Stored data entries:
- - - - -
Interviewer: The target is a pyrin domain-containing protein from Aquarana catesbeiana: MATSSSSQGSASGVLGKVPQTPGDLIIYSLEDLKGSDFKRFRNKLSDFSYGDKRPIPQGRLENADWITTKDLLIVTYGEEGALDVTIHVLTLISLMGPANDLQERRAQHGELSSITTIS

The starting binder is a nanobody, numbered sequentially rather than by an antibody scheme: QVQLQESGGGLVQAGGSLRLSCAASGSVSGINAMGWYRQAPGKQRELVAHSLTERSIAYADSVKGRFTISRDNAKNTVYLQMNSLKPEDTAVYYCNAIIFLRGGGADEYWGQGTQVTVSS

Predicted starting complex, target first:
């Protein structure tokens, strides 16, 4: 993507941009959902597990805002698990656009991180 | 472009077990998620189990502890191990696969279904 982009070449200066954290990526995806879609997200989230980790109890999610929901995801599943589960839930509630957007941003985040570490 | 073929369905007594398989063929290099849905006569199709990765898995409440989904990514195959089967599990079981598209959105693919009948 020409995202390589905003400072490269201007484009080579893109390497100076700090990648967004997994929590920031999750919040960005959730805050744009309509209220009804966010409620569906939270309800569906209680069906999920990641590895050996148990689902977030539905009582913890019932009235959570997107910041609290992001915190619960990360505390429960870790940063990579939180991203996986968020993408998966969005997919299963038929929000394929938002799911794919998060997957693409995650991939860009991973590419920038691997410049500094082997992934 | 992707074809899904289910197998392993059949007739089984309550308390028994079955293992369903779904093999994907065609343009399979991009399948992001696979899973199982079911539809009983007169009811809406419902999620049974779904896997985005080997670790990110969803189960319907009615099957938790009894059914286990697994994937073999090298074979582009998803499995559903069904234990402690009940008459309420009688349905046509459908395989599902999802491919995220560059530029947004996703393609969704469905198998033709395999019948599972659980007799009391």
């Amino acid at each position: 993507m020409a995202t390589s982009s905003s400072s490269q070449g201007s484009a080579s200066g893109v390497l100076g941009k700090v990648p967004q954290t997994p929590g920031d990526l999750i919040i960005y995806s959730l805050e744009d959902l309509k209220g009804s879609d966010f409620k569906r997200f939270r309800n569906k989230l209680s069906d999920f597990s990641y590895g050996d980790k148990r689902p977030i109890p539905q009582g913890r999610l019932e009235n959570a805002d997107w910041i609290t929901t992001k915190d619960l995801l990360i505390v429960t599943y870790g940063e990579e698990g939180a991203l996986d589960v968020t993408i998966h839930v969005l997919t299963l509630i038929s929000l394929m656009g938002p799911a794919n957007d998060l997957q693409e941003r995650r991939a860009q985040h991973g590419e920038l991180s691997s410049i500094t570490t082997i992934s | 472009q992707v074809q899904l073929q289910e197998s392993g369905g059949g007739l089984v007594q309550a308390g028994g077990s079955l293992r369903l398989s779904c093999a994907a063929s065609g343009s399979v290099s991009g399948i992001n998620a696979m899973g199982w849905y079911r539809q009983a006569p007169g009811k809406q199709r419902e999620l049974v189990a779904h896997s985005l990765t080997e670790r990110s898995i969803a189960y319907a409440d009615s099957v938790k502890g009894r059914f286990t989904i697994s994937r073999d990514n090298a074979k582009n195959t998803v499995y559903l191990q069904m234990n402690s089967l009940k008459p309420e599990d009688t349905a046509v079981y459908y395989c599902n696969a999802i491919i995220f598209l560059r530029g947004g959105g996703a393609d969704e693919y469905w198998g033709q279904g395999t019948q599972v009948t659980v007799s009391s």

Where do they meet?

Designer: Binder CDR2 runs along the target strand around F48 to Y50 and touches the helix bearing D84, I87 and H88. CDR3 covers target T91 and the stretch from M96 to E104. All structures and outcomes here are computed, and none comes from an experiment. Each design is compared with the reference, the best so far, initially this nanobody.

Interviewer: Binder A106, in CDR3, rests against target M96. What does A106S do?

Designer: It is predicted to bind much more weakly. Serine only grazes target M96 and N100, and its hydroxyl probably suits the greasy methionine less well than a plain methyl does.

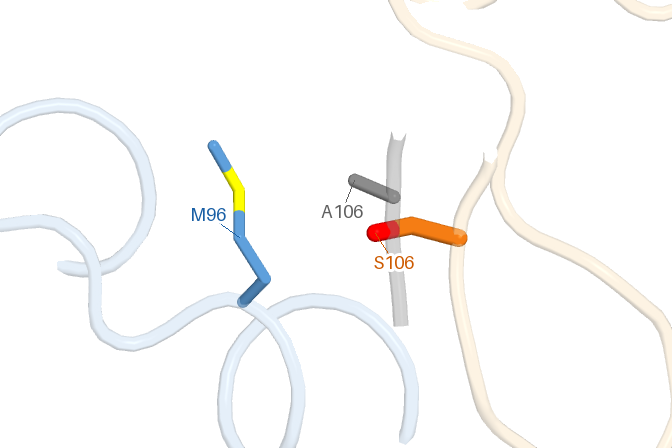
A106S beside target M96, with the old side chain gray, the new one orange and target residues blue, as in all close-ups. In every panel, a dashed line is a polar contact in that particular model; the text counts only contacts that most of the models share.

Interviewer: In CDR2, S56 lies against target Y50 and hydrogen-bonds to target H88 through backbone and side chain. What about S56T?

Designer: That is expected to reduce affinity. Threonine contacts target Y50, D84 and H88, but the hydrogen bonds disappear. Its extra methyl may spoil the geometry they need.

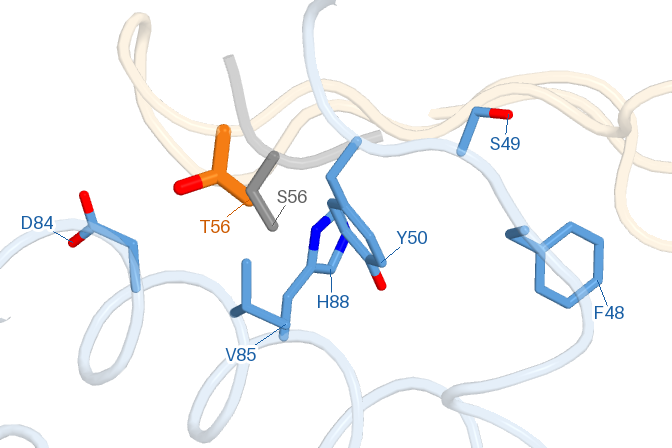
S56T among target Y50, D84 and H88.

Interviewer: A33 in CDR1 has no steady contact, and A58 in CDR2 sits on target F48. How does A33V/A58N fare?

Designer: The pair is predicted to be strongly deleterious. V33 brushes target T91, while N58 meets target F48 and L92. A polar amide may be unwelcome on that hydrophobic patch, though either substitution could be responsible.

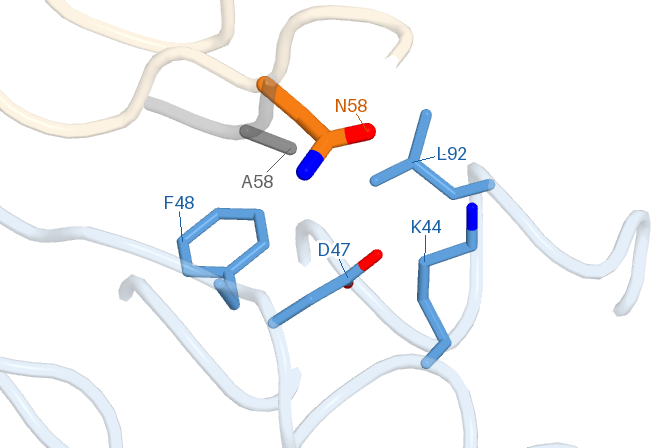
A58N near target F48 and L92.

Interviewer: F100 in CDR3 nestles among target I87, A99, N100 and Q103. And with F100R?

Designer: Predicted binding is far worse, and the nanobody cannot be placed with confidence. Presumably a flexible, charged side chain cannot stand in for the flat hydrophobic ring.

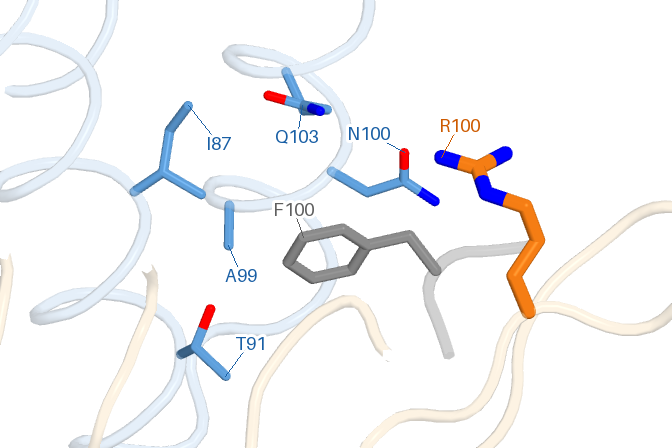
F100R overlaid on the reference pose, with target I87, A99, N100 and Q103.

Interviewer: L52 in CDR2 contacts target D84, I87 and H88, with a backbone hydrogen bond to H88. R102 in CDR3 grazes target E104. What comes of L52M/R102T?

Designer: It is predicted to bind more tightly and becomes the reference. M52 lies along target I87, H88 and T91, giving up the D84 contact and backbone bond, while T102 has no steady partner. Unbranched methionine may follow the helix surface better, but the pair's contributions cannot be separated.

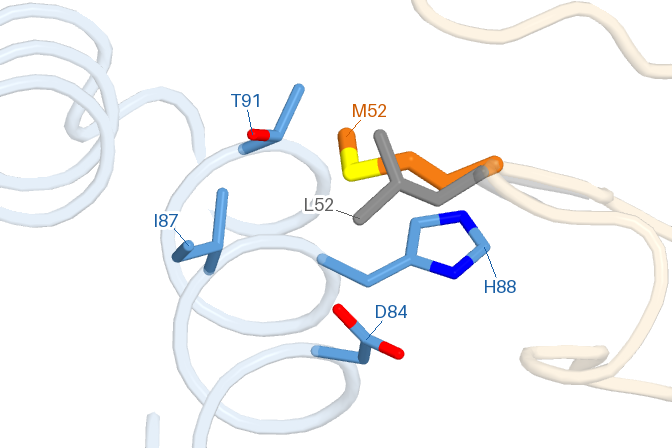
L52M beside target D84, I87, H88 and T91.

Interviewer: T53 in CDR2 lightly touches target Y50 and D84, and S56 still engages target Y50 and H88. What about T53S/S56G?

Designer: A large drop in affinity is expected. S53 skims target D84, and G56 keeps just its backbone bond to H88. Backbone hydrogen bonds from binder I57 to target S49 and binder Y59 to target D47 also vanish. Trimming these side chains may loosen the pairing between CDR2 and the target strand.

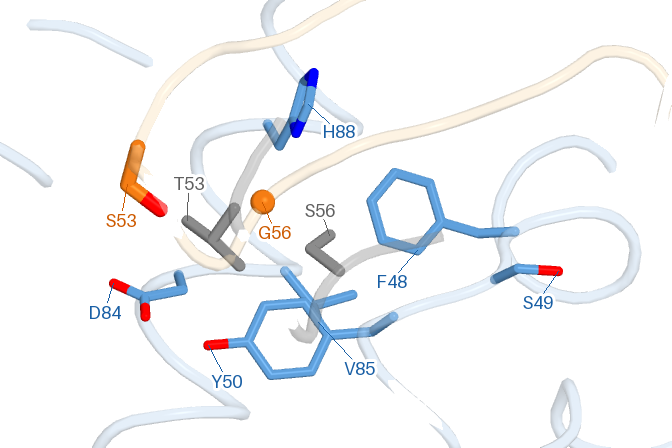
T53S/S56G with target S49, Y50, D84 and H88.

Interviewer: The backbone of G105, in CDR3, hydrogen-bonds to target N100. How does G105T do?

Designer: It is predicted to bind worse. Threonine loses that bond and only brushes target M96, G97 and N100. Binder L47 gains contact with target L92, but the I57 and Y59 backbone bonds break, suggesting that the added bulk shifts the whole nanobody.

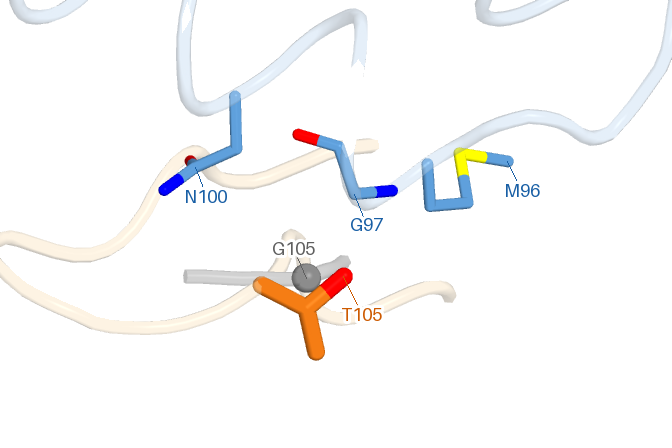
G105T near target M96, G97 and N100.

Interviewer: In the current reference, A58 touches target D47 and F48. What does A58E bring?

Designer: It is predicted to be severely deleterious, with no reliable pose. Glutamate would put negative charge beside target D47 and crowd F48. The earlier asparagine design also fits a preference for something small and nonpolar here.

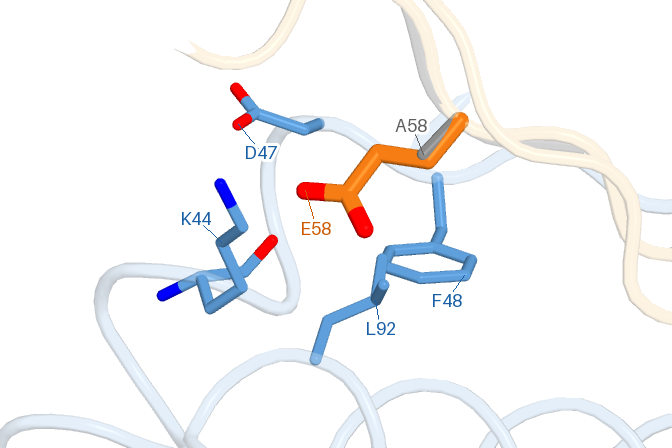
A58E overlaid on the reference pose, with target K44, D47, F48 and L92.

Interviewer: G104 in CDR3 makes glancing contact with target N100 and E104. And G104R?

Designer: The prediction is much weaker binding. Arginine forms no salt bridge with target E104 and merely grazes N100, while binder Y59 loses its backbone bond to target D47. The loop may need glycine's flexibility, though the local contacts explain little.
- - - - -
**ACTIVITY**
Nothing outside the stretch above, from the line with "Interviewer: L52 in" through the line with "Interviewer: T53 in", is set down. Transcribe that stretch exactly, ends included, but not its pictures.

**RESPONSE AREA**
Interviewer: L52 in CDR2 contacts target D84, I87 and H88, with a backbone hydrogen bond to H88. R102 in CDR3 grazes target E104. What comes of L52M/R102T?

Designer: It is predicted to bind more tightly and becomes the reference. M52 lies along target I87, H88 and T91, giving up the D84 contact and backbone bond, while T102 has no steady partner. Unbranched methionine may follow the helix surface better, but the pair's contributions cannot be separated.

L52M beside target D84, I87, H88 and T91.

Interviewer: T53 in CDR2 lightly touches target Y50 and D84, and S56 still engages target Y50 and H88. What about T53S/S56G?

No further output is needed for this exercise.